_Exercise description_
Beneath this line are the data; copy exactly the part of them that opens with the line containing "# Side-chain variants" and closes with the line containing "In silico complex, binder", and only that part.

_Available data_
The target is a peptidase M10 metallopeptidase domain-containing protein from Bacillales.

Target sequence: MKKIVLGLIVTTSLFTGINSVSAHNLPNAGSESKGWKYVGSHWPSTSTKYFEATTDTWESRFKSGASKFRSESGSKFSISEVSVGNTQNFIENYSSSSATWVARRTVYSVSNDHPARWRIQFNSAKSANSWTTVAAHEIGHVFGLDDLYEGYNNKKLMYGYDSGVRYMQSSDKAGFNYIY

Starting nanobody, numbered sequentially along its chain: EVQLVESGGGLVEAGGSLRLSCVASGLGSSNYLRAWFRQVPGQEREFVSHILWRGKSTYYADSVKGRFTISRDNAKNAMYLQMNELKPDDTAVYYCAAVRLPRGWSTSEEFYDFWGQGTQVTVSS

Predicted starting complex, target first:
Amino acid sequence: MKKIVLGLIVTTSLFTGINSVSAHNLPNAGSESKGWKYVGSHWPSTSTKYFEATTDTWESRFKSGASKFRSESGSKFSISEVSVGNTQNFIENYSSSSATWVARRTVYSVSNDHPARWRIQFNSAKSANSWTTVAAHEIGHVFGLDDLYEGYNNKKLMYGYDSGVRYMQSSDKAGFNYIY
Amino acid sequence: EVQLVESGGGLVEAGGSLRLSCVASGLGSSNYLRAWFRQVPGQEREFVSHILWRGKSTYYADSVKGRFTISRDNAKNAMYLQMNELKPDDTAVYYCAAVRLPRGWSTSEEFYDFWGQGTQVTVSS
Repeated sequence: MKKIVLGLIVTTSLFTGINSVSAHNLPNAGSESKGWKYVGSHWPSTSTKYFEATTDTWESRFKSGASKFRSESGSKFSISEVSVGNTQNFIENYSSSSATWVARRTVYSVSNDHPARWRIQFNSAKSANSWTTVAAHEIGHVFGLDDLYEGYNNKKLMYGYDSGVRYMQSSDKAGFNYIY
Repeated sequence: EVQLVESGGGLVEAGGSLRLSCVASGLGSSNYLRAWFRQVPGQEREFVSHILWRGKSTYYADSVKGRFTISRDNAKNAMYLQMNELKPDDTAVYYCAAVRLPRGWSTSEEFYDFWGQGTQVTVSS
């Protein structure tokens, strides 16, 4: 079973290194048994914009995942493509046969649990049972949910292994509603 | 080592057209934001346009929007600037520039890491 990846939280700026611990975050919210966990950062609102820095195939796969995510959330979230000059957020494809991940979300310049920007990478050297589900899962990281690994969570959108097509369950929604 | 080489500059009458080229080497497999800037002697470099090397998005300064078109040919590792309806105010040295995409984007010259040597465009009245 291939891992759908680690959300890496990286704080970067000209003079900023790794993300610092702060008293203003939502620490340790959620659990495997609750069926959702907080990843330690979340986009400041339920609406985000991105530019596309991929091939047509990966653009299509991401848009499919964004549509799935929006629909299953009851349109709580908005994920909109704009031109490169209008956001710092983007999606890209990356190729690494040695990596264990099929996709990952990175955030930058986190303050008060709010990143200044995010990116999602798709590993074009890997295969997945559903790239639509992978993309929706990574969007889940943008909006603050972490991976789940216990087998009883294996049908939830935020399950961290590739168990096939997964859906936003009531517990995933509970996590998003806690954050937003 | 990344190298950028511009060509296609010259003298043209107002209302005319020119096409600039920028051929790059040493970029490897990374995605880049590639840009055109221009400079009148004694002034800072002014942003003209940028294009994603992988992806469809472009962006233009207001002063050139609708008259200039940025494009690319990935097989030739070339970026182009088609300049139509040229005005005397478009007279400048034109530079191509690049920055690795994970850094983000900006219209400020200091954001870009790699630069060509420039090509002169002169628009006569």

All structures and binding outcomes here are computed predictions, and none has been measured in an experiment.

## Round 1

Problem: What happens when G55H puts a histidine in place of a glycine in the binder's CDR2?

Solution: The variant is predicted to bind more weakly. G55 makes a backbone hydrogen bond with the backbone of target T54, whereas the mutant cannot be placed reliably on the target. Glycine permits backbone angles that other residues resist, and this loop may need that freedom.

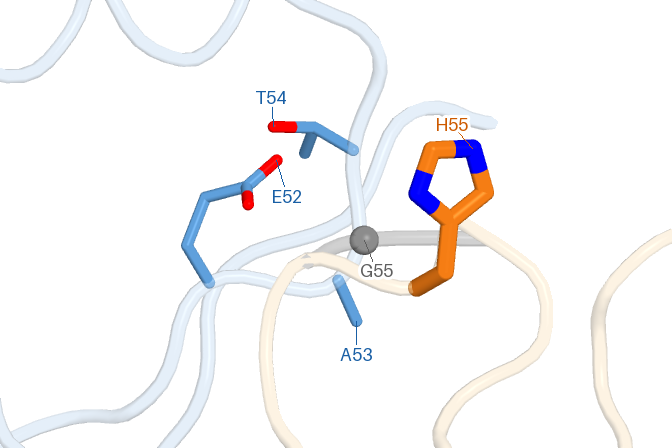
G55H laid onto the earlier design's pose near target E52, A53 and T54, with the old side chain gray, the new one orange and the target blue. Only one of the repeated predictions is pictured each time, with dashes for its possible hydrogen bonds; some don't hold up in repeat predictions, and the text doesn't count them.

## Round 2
* * *
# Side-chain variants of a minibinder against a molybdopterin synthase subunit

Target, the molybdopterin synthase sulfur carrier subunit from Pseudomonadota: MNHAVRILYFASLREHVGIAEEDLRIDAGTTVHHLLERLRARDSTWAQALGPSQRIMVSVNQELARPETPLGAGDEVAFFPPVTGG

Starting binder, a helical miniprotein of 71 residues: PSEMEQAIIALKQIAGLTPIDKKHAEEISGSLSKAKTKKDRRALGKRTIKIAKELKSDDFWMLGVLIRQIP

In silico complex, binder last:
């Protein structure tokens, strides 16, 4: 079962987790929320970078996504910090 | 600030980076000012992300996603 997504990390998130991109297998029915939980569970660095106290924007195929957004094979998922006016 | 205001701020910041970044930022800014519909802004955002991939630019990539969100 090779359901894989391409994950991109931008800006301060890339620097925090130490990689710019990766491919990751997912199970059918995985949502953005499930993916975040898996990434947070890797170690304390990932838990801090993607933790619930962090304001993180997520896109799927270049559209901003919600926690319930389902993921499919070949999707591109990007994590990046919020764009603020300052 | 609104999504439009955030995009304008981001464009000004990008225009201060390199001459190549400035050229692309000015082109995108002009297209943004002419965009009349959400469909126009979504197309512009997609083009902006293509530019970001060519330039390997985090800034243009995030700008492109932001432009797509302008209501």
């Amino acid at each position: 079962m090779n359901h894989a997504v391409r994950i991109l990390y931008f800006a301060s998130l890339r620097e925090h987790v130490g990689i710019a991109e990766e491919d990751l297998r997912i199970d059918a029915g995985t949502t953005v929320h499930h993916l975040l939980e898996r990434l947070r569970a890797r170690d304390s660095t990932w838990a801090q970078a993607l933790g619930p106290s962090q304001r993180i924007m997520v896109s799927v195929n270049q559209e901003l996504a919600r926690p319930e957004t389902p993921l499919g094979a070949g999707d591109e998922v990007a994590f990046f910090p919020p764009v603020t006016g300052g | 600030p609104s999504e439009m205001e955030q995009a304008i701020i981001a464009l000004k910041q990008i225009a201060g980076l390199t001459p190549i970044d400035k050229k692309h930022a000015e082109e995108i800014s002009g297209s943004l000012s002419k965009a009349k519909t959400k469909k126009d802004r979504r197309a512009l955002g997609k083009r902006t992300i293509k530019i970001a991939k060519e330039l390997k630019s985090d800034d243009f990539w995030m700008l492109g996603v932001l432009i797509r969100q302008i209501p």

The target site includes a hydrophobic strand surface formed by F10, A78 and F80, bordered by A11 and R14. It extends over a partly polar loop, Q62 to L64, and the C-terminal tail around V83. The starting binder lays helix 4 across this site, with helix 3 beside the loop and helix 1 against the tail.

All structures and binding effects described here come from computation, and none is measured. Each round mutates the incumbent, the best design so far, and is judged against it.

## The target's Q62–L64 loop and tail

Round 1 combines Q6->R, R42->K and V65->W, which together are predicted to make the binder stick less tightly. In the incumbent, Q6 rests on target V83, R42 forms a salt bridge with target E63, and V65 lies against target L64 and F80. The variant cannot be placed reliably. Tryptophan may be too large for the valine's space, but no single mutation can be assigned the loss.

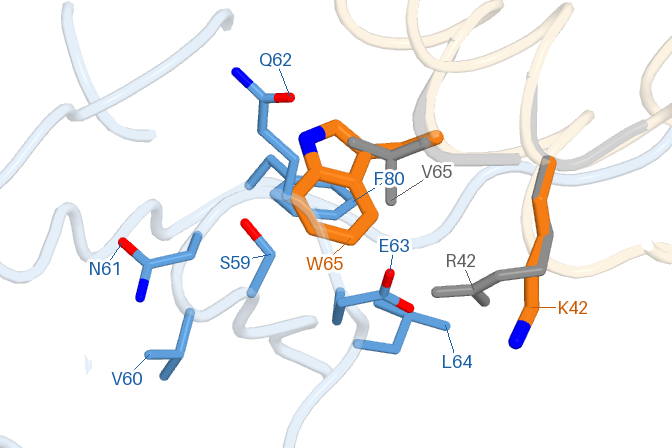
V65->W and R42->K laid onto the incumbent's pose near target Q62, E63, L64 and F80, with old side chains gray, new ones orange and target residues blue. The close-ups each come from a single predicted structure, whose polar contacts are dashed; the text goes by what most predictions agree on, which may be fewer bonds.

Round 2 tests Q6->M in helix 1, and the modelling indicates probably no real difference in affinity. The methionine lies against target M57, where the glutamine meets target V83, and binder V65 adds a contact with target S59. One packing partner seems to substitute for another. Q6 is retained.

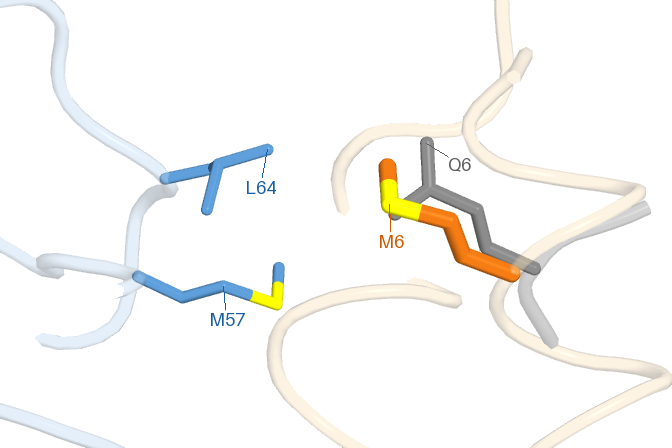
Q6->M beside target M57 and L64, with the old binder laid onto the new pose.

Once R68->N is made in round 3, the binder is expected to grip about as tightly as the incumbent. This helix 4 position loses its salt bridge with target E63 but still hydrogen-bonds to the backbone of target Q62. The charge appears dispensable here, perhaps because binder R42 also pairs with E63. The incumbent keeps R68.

_Completed exercise_
# Side-chain variants of a minibinder against a molybdopterin synthase subunit

Target, the molybdopterin synthase sulfur carrier subunit from Pseudomonadota: MNHAVRILYFASLREHVGIAEEDLRIDAGTTVHHLLERLRARDSTWAQALGPSQRIMVSVNQELARPETPLGAGDEVAFFPPVTGG

Starting binder, a helical miniprotein of 71 residues: PSEMEQAIIALKQIAGLTPIDKKHAEEISGSLSKAKTKKDRRALGKRTIKIAKELKSDDFWMLGVLIRQIP

In silico complex, binder last:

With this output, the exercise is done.